> **Required work**
Could you repeat the data word for word while skipping the pictures?
=====
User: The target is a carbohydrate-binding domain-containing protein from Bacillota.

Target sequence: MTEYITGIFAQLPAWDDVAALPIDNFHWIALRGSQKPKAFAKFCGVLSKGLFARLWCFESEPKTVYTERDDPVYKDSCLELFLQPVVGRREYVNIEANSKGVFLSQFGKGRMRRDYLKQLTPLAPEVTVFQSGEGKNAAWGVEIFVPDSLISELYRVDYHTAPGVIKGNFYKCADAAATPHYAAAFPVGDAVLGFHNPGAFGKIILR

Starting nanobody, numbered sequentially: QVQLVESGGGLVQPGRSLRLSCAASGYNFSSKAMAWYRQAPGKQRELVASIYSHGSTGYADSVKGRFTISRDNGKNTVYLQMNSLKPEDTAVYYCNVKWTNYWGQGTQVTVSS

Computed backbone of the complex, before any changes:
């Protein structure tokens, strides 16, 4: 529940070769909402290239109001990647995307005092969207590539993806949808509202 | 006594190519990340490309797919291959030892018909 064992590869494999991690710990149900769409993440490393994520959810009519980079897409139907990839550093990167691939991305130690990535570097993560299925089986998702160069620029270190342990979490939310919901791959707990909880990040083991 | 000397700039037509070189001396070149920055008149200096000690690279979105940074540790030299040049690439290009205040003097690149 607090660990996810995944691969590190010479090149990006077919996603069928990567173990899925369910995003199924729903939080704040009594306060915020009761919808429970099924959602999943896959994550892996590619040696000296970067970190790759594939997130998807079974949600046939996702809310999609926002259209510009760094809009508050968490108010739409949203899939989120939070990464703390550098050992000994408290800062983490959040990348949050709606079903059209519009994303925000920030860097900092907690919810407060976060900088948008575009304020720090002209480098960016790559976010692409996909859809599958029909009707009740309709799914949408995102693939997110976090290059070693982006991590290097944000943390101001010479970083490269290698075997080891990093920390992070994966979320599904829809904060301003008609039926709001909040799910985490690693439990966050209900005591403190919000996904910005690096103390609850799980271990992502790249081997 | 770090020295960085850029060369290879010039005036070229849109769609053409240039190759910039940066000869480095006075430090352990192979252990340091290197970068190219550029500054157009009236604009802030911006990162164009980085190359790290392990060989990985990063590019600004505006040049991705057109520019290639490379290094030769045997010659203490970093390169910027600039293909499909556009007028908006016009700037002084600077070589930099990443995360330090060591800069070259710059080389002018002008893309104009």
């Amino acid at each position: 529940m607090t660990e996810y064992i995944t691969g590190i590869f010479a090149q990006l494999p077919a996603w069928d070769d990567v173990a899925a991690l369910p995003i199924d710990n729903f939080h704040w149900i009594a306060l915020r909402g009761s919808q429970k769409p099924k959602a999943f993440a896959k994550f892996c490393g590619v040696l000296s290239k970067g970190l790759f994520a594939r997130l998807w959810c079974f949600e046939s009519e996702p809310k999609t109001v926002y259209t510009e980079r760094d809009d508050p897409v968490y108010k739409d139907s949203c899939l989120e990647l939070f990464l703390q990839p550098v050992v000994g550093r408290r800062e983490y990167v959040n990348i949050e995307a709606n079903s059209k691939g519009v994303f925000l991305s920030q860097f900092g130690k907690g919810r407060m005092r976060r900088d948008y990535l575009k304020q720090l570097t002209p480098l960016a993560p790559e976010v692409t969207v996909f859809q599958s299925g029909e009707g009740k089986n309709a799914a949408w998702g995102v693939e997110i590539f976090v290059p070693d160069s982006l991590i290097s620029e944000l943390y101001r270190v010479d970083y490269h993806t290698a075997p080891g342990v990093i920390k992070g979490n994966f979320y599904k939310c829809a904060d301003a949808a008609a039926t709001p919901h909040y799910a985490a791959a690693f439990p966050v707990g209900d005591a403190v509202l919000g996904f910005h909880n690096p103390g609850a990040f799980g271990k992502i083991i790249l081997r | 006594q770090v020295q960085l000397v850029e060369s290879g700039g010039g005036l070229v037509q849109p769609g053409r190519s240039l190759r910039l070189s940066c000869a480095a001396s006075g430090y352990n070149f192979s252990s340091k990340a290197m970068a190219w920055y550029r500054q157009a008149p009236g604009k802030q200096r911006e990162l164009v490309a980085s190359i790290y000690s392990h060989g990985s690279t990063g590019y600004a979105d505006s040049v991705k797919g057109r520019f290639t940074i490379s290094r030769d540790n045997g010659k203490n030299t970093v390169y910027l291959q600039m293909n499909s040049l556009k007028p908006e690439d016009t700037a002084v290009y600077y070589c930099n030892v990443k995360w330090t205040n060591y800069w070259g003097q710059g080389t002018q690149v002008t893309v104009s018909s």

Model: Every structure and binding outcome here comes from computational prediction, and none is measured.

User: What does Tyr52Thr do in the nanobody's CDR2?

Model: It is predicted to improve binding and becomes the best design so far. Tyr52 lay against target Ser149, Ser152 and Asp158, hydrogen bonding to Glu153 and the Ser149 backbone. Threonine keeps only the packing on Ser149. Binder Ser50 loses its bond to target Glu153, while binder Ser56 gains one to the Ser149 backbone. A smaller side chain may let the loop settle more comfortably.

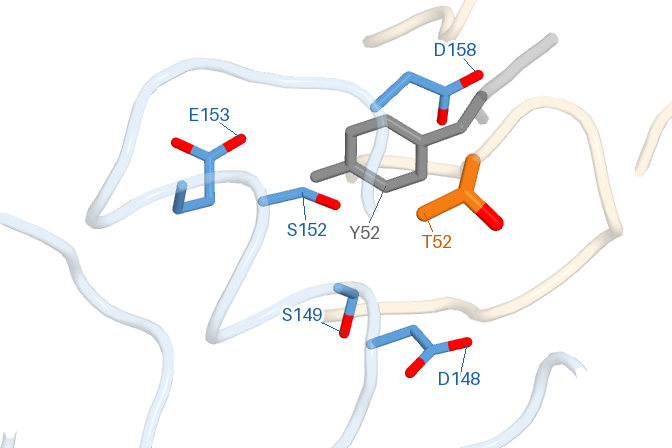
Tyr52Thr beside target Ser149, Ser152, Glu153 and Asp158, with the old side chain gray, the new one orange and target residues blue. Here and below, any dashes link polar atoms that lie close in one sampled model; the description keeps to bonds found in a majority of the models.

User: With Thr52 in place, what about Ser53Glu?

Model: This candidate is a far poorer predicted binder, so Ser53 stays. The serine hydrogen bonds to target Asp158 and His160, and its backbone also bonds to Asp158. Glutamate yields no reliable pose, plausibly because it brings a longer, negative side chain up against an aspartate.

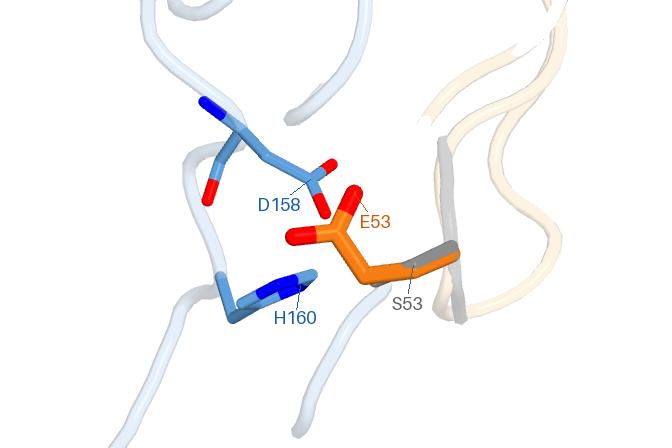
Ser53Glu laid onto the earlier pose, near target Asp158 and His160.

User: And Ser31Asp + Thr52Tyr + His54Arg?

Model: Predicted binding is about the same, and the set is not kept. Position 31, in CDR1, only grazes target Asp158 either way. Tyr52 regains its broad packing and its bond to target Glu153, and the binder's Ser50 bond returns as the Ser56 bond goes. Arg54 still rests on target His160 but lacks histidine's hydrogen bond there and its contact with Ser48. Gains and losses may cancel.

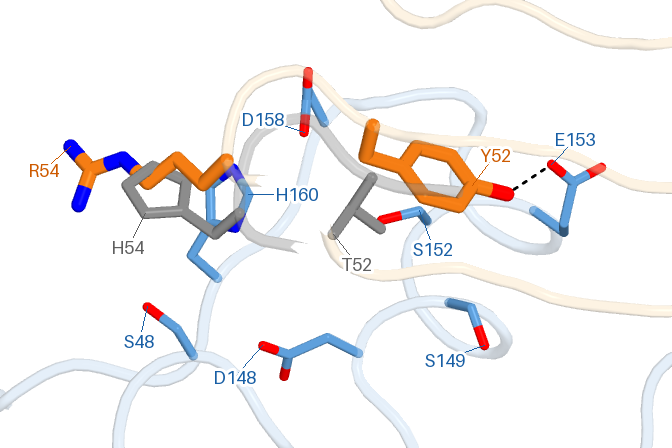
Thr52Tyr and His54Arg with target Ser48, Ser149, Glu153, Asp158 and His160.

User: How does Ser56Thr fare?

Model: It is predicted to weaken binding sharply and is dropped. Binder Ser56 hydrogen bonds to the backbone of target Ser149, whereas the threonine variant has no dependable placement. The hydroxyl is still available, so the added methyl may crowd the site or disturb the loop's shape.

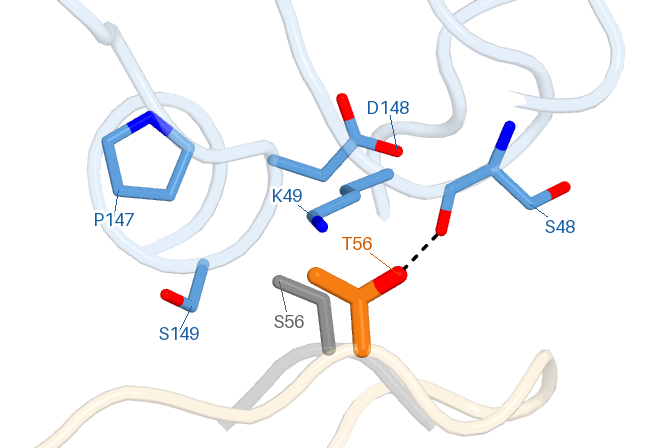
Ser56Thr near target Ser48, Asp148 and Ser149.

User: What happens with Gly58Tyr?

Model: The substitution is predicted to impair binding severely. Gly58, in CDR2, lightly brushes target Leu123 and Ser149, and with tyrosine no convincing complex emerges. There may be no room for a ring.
=====
> **Answer below**
User: The target is a carbohydrate-binding domain-containing protein from Bacillota.

Target sequence: MTEYITGIFAQLPAWDDVAALPIDNFHWIALRGSQKPKAFAKFCGVLSKGLFARLWCFESEPKTVYTERDDPVYKDSCLELFLQPVVGRREYVNIEANSKGVFLSQFGKGRMRRDYLKQLTPLAPEVTVFQSGEGKNAAWGVEIFVPDSLISELYRVDYHTAPGVIKGNFYKCADAAATPHYAAAFPVGDAVLGFHNPGAFGKIILR

Starting nanobody, numbered sequentially: QVQLVESGGGLVQPGRSLRLSCAASGYNFSSKAMAWYRQAPGKQRELVASIYSHGSTGYADSVKGRFTISRDNGKNTVYLQMNSLKPEDTAVYYCNVKWTNYWGQGTQVTVSS

Computed backbone of the complex, before any changes:
């Protein structure tokens, strides 16, 4: 529940070769909402290239109001990647995307005092969207590539993806949808509202 | 006594190519990340490309797919291959030892018909 064992590869494999991690710990149900769409993440490393994520959810009519980079897409139907990839550093990167691939991305130690990535570097993560299925089986998702160069620029270190342990979490939310919901791959707990909880990040083991 | 000397700039037509070189001396070149920055008149200096000690690279979105940074540790030299040049690439290009205040003097690149 607090660990996810995944691969590190010479090149990006077919996603069928990567173990899925369910995003199924729903939080704040009594306060915020009761919808429970099924959602999943896959994550892996590619040696000296970067970190790759594939997130998807079974949600046939996702809310999609926002259209510009760094809009508050968490108010739409949203899939989120939070990464703390550098050992000994408290800062983490959040990348949050709606079903059209519009994303925000920030860097900092907690919810407060976060900088948008575009304020720090002209480098960016790559976010692409996909859809599958029909009707009740309709799914949408995102693939997110976090290059070693982006991590290097944000943390101001010479970083490269290698075997080891990093920390992070994966979320599904829809904060301003008609039926709001909040799910985490690693439990966050209900005591403190919000996904910005690096103390609850799980271990992502790249081997 | 770090020295960085850029060369290879010039005036070229849109769609053409240039190759910039940066000869480095006075430090352990192979252990340091290197970068190219550029500054157009009236604009802030911006990162164009980085190359790290392990060989990985990063590019600004505006040049991705057109520019290639490379290094030769045997010659203490970093390169910027600039293909499909556009007028908006016009700037002084600077070589930099990443995360330090060591800069070259710059080389002018002008893309104009």
């Amino acid at each position: 529940m607090t660990e996810y064992i995944t691969g590190i590869f010479a090149q990006l494999p077919a996603w069928d070769d990567v173990a899925a991690l369910p995003i199924d710990n729903f939080h704040w149900i009594a306060l915020r909402g009761s919808q429970k769409p099924k959602a999943f993440a896959k994550f892996c490393g590619v040696l000296s290239k970067g970190l790759f994520a594939r997130l998807w959810c079974f949600e046939s009519e996702p809310k999609t109001v926002y259209t510009e980079r760094d809009d508050p897409v968490y108010k739409d139907s949203c899939l989120e990647l939070f990464l703390q990839p550098v050992v000994g550093r408290r800062e983490y990167v959040n990348i949050e995307a709606n079903s059209k691939g519009v994303f925000l991305s920030q860097f900092g130690k907690g919810r407060m005092r976060r900088d948008y990535l575009k304020q720090l570097t002209p480098l960016a993560p790559e976010v692409t969207v996909f859809q599958s299925g029909e009707g009740k089986n309709a799914a949408w998702g995102v693939e997110i590539f976090v290059p070693d160069s982006l991590i290097s620029e944000l943390y101001r270190v010479d970083y490269h993806t290698a075997p080891g342990v990093i920390k992070g979490n994966f979320y599904k939310c829809a904060d301003a949808a008609a039926t709001p919901h909040y799910a985490a791959a690693f439990p966050v707990g209900d005591a403190v509202l919000g996904f910005h909880n690096p103390g609850a990040f799980g271990k992502i083991i790249l081997r | 006594q770090v020295q960085l000397v850029e060369s290879g700039g010039g005036l070229v037509q849109p769609g053409r190519s240039l190759r910039l070189s940066c000869a480095a001396s006075g430090y352990n070149f192979s252990s340091k990340a290197m970068a190219w920055y550029r500054q157009a008149p009236g604009k802030q200096r911006e990162l164009v490309a980085s190359i790290y000690s392990h060989g990985s690279t990063g590019y600004a979105d505006s040049v991705k797919g057109r520019f290639t940074i490379s290094r030769d540790n045997g010659k203490n030299t970093v390169y910027l291959q600039m293909n499909s040049l556009k007028p908006e690439d016009t700037a002084v290009y600077y070589c930099n030892v990443k995360w330090t205040n060591y800069w070259g003097q710059g080389t002018q690149v002008t893309v104009s018909s």

Model: Every structure and binding outcome here comes from computational prediction, and none is measured.

User: What does Tyr52Thr do in the nanobody's CDR2?

Model: It is predicted to improve binding and becomes the best design so far. Tyr52 lay against target Ser149, Ser152 and Asp158, hydrogen bonding to Glu153 and the Ser149 backbone. Threonine keeps only the packing on Ser149. Binder Ser50 loses its bond to target Glu153, while binder Ser56 gains one to the Ser149 backbone. A smaller side chain may let the loop settle more comfortably.

Tyr52Thr beside target Ser149, Ser152, Glu153 and Asp158, with the old side chain gray, the new one orange and target residues blue. Here and below, any dashes link polar atoms that lie close in one sampled model; the description keeps to bonds found in a majority of the models.

User: With Thr52 in place, what about Ser53Glu?

Model: This candidate is a far poorer predicted binder, so Ser53 stays. The serine hydrogen bonds to target Asp158 and His160, and its backbone also bonds to Asp158. Glutamate yields no reliable pose, plausibly because it brings a longer, negative side chain up against an aspartate.

Ser53Glu laid onto the earlier pose, near target Asp158 and His160.

User: And Ser31Asp + Thr52Tyr + His54Arg?

Model: Predicted binding is about the same, and the set is not kept. Position 31, in CDR1, only grazes target Asp158 either way. Tyr52 regains its broad packing and its bond to target Glu153, and the binder's Ser50 bond returns as the Ser56 bond goes. Arg54 still rests on target His160 but lacks histidine's hydrogen bond there and its contact with Ser48. Gains and losses may cancel.

Thr52Tyr and His54Arg with target Ser48, Ser149, Glu153, Asp158 and His160.

User: How does Ser56Thr fare?

Model: It is predicted to weaken binding sharply and is dropped. Binder Ser56 hydrogen bonds to the backbone of target Ser149, whereas the threonine variant has no dependable placement. The hydroxyl is still available, so the added methyl may crowd the site or disturb the loop's shape.

Ser56Thr near target Ser48, Asp148 and Ser149.

User: What happens with Gly58Tyr?

Model: The substitution is predicted to impair binding severely. Gly58, in CDR2, lightly brushes target Leu123 and Ser149, and with tyrosine no convincing complex emerges. There may be no room for a ring.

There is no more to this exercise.